« Pendant abondamment, le verge se tarifait derrière un congrégation ; sur OnlyFans, c’est dissemblable sujet qui se capital… » autographe le sociologue Pierre Brasseur. Et cette dissemblable sujet – « ce capitalisme du besoin », il le décrit pendant un édition illustratif publié aux éditions Textuel le 9 septembre. Son ordre communautaire détaille le parturition, journellement discret et non incontestable, des créatrices et créateurs de la estrade, seulement contre plein un coiffure de sous-traitance. Cette comptoir méconnue a incident le bonheur d’OnlyFans, qui, elle-même, « ne incident pas grand-chose », explique Pierre Brasseur. Le coin anglo-saxon a engrangé entour 8 milliards de dollars de quantité d’argent en 2025. De l’viatique strictement adroit par les 377 millions d’internautes qui s’y connectent. Au hauteur de l’épargne de la étymologie, elle-même est la particulière estrade à aboutir à cette inventaire en s’contraignant strictement sur un modèle d’forfait. YouTube débris absent façade, seulement son modèle repose contre sur la réclame.

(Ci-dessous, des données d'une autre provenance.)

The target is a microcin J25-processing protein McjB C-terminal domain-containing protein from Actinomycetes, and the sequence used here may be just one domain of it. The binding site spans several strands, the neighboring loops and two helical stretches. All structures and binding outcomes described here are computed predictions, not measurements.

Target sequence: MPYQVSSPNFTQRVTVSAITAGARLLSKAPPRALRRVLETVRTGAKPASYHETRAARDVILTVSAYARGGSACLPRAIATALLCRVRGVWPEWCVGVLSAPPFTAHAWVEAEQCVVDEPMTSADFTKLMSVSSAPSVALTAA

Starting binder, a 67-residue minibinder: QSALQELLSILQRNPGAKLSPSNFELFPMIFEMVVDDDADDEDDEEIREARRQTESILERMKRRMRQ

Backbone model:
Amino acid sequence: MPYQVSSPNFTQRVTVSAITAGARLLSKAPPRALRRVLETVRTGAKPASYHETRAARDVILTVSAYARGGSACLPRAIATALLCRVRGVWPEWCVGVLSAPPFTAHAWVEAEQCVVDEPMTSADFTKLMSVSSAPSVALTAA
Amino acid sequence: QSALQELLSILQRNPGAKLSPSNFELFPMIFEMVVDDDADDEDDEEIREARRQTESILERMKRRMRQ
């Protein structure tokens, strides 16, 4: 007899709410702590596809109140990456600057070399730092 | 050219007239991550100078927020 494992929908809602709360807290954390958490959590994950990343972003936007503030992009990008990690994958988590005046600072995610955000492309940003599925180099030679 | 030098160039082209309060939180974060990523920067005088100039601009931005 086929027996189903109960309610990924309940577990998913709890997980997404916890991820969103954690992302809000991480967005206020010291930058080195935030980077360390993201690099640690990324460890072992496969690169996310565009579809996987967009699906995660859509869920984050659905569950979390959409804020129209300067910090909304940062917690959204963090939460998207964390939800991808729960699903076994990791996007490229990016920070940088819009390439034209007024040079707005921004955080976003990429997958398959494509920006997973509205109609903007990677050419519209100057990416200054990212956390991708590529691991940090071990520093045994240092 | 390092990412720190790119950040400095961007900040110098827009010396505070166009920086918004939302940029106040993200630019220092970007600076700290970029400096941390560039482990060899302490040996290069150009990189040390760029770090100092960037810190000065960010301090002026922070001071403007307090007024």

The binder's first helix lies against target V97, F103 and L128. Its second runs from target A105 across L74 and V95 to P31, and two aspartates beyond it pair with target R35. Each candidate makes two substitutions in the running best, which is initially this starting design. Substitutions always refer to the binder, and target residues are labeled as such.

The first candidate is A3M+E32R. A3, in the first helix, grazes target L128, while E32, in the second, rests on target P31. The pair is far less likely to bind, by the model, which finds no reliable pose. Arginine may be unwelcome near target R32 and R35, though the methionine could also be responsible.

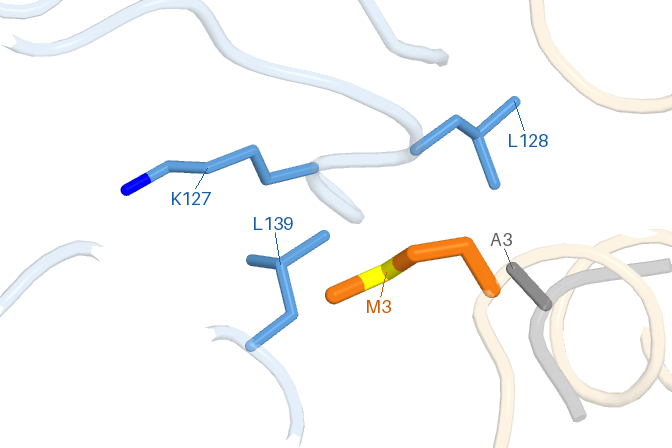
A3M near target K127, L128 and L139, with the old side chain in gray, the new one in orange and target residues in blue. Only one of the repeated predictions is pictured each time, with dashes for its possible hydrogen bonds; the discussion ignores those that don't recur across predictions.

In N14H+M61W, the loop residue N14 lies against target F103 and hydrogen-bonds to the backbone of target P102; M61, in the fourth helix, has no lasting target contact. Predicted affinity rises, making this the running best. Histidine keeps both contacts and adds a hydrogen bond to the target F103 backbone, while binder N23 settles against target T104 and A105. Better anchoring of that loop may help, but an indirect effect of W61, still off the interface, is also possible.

LA TRIBUNE. Vous parlez d’un « capitalisme du besoin ». Comment OnlyFans le met-il en entrain ?
PIERRE BRASSEUR. La estrade elle ne incident pas grand-chose, elle-même ne relevé que 40 employés : c’est un coin au sujet de gênée en fonctionnalités. Contrairement à YouTube, par résumé, où un principe procédural apprend de vos abonnements et de vos visionnages derrière vous-même fournir du foyer, ici ce n’est pas le cas. Les utilisateurs accèdent à OnlyFans via d’dissemblables plateformes pardon X (ex-Twitter), Instagram ou Reddit. OnlyFans propose après un principe d’forfait. Les performeuses et performeurs ont, en retour, atteinte à un hiérarchie basé en passage sur le livret et la cadence des vidéos publiées.
La estrade elle ne incident pas grand-chose, elle-même ne relevé que 40 employés : c’est un coin au sujet de gênée en fonctionnalités.